Word for word, the data below must be repeated in full; no picture is to be included.
(Dataset records)
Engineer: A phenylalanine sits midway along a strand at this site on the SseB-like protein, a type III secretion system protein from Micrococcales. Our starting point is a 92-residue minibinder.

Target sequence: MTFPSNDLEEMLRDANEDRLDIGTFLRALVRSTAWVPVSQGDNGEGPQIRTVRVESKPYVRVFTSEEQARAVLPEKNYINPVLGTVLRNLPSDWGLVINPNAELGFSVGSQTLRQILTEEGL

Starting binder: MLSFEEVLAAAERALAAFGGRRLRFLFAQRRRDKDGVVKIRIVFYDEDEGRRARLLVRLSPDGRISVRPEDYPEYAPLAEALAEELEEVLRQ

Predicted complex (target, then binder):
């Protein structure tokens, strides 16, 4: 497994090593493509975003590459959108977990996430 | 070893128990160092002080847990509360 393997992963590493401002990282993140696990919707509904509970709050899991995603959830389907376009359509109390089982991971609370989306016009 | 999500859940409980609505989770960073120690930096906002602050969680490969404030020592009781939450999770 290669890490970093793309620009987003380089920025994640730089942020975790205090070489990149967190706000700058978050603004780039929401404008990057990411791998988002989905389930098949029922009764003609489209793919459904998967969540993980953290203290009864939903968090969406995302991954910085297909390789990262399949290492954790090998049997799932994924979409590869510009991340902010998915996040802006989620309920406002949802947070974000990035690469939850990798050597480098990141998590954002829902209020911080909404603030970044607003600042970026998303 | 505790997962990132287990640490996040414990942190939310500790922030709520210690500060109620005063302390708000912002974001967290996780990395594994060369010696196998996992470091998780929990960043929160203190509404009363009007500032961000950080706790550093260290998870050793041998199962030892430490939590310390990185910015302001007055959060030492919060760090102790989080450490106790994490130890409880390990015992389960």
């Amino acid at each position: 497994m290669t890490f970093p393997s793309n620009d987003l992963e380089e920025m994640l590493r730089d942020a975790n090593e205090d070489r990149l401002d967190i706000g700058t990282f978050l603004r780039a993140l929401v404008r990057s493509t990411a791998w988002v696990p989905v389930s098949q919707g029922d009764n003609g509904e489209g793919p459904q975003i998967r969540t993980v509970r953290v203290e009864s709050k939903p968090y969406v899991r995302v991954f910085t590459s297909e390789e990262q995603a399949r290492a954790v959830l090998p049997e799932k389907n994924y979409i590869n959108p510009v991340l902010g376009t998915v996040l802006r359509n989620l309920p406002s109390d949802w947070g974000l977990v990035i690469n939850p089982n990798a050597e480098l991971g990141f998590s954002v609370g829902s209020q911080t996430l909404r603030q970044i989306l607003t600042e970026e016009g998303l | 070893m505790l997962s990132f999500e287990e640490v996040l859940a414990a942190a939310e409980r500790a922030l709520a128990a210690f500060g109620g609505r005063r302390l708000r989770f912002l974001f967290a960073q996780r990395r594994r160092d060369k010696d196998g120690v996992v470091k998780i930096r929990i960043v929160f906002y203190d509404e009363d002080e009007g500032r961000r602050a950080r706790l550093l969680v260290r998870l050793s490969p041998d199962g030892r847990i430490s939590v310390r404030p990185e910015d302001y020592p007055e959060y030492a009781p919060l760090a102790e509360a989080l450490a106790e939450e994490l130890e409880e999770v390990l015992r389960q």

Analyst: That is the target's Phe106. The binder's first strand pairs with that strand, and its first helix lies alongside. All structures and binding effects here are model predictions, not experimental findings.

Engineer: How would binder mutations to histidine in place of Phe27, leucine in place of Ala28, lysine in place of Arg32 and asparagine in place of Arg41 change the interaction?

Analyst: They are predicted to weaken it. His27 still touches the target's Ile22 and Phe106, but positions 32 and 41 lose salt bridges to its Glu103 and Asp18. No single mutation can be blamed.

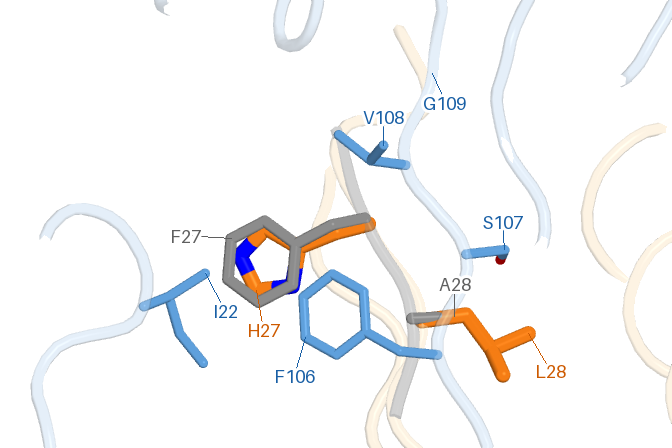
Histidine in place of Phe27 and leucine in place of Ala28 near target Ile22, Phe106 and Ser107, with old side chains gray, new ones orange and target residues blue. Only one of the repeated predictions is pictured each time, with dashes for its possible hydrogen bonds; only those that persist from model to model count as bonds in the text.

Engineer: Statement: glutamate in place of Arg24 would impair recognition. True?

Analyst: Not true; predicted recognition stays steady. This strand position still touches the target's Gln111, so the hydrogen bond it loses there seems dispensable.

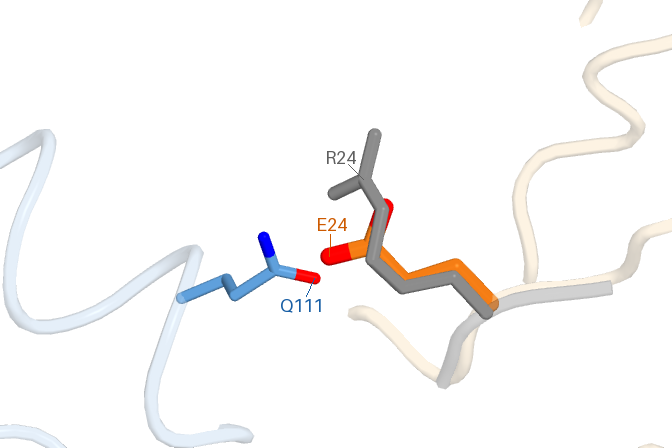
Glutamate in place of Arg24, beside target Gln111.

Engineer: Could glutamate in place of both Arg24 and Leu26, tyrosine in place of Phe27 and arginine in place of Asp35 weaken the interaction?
(End Dataset records)
• Answer section:
Engineer: A phenylalanine sits midway along a strand at this site on the SseB-like protein, a type III secretion system protein from Micrococcales. Our starting point is a 92-residue minibinder.

Target sequence: MTFPSNDLEEMLRDANEDRLDIGTFLRALVRSTAWVPVSQGDNGEGPQIRTVRVESKPYVRVFTSEEQARAVLPEKNYINPVLGTVLRNLPSDWGLVINPNAELGFSVGSQTLRQILTEEGL

Starting binder: MLSFEEVLAAAERALAAFGGRRLRFLFAQRRRDKDGVVKIRIVFYDEDEGRRARLLVRLSPDGRISVRPEDYPEYAPLAEALAEELEEVLRQ

Predicted complex (target, then binder):
């Protein structure tokens, strides 16, 4: 497994090593493509975003590459959108977990996430 | 070893128990160092002080847990509360 393997992963590493401002990282993140696990919707509904509970709050899991995603959830389907376009359509109390089982991971609370989306016009 | 999500859940409980609505989770960073120690930096906002602050969680490969404030020592009781939450999770 290669890490970093793309620009987003380089920025994640730089942020975790205090070489990149967190706000700058978050603004780039929401404008990057990411791998988002989905389930098949029922009764003609489209793919459904998967969540993980953290203290009864939903968090969406995302991954910085297909390789990262399949290492954790090998049997799932994924979409590869510009991340902010998915996040802006989620309920406002949802947070974000990035690469939850990798050597480098990141998590954002829902209020911080909404603030970044607003600042970026998303 | 505790997962990132287990640490996040414990942190939310500790922030709520210690500060109620005063302390708000912002974001967290996780990395594994060369010696196998996992470091998780929990960043929160203190509404009363009007500032961000950080706790550093260290998870050793041998199962030892430490939590310390990185910015302001007055959060030492919060760090102790989080450490106790994490130890409880390990015992389960």
């Amino acid at each position: 497994m290669t890490f970093p393997s793309n620009d987003l992963e380089e920025m994640l590493r730089d942020a975790n090593e205090d070489r990149l401002d967190i706000g700058t990282f978050l603004r780039a993140l929401v404008r990057s493509t990411a791998w988002v696990p989905v389930s098949q919707g029922d009764n003609g509904e489209g793919p459904q975003i998967r969540t993980v509970r953290v203290e009864s709050k939903p968090y969406v899991r995302v991954f910085t590459s297909e390789e990262q995603a399949r290492a954790v959830l090998p049997e799932k389907n994924y979409i590869n959108p510009v991340l902010g376009t998915v996040l802006r359509n989620l309920p406002s109390d949802w947070g974000l977990v990035i690469n939850p089982n990798a050597e480098l991971g990141f998590s954002v609370g829902s209020q911080t996430l909404r603030q970044i989306l607003t600042e970026e016009g998303l | 070893m505790l997962s990132f999500e287990e640490v996040l859940a414990a942190a939310e409980r500790a922030l709520a128990a210690f500060g109620g609505r005063r302390l708000r989770f912002l974001f967290a960073q996780r990395r594994r160092d060369k010696d196998g120690v996992v470091k998780i930096r929990i960043v929160f906002y203190d509404e009363d002080e009007g500032r961000r602050a950080r706790l550093l969680v260290r998870l050793s490969p041998d199962g030892r847990i430490s939590v310390r404030p990185e910015d302001y020592p007055e959060y030492a009781p919060l760090a102790e509360a989080l450490a106790e939450e994490l130890e409880e999770v390990l015992r389960q």

Analyst: That is the target's Phe106. The binder's first strand pairs with that strand, and its first helix lies alongside. All structures and binding effects here are model predictions, not experimental findings.

Engineer: How would binder mutations to histidine in place of Phe27, leucine in place of Ala28, lysine in place of Arg32 and asparagine in place of Arg41 change the interaction?

Analyst: They are predicted to weaken it. His27 still touches the target's Ile22 and Phe106, but positions 32 and 41 lose salt bridges to its Glu103 and Asp18. No single mutation can be blamed.

Histidine in place of Phe27 and leucine in place of Ala28 near target Ile22, Phe106 and Ser107, with old side chains gray, new ones orange and target residues blue. Only one of the repeated predictions is pictured each time, with dashes for its possible hydrogen bonds; only those that persist from model to model count as bonds in the text.

Engineer: Statement: glutamate in place of Arg24 would impair recognition. True?

Analyst: Not true; predicted recognition stays steady. This strand position still touches the target's Gln111, so the hydrogen bond it loses there seems dispensable.

Glutamate in place of Arg24, beside target Gln111.

Engineer: Could glutamate in place of both Arg24 and Leu26, tyrosine in place of Phe27 and arginine in place of Asp35 weaken the interaction?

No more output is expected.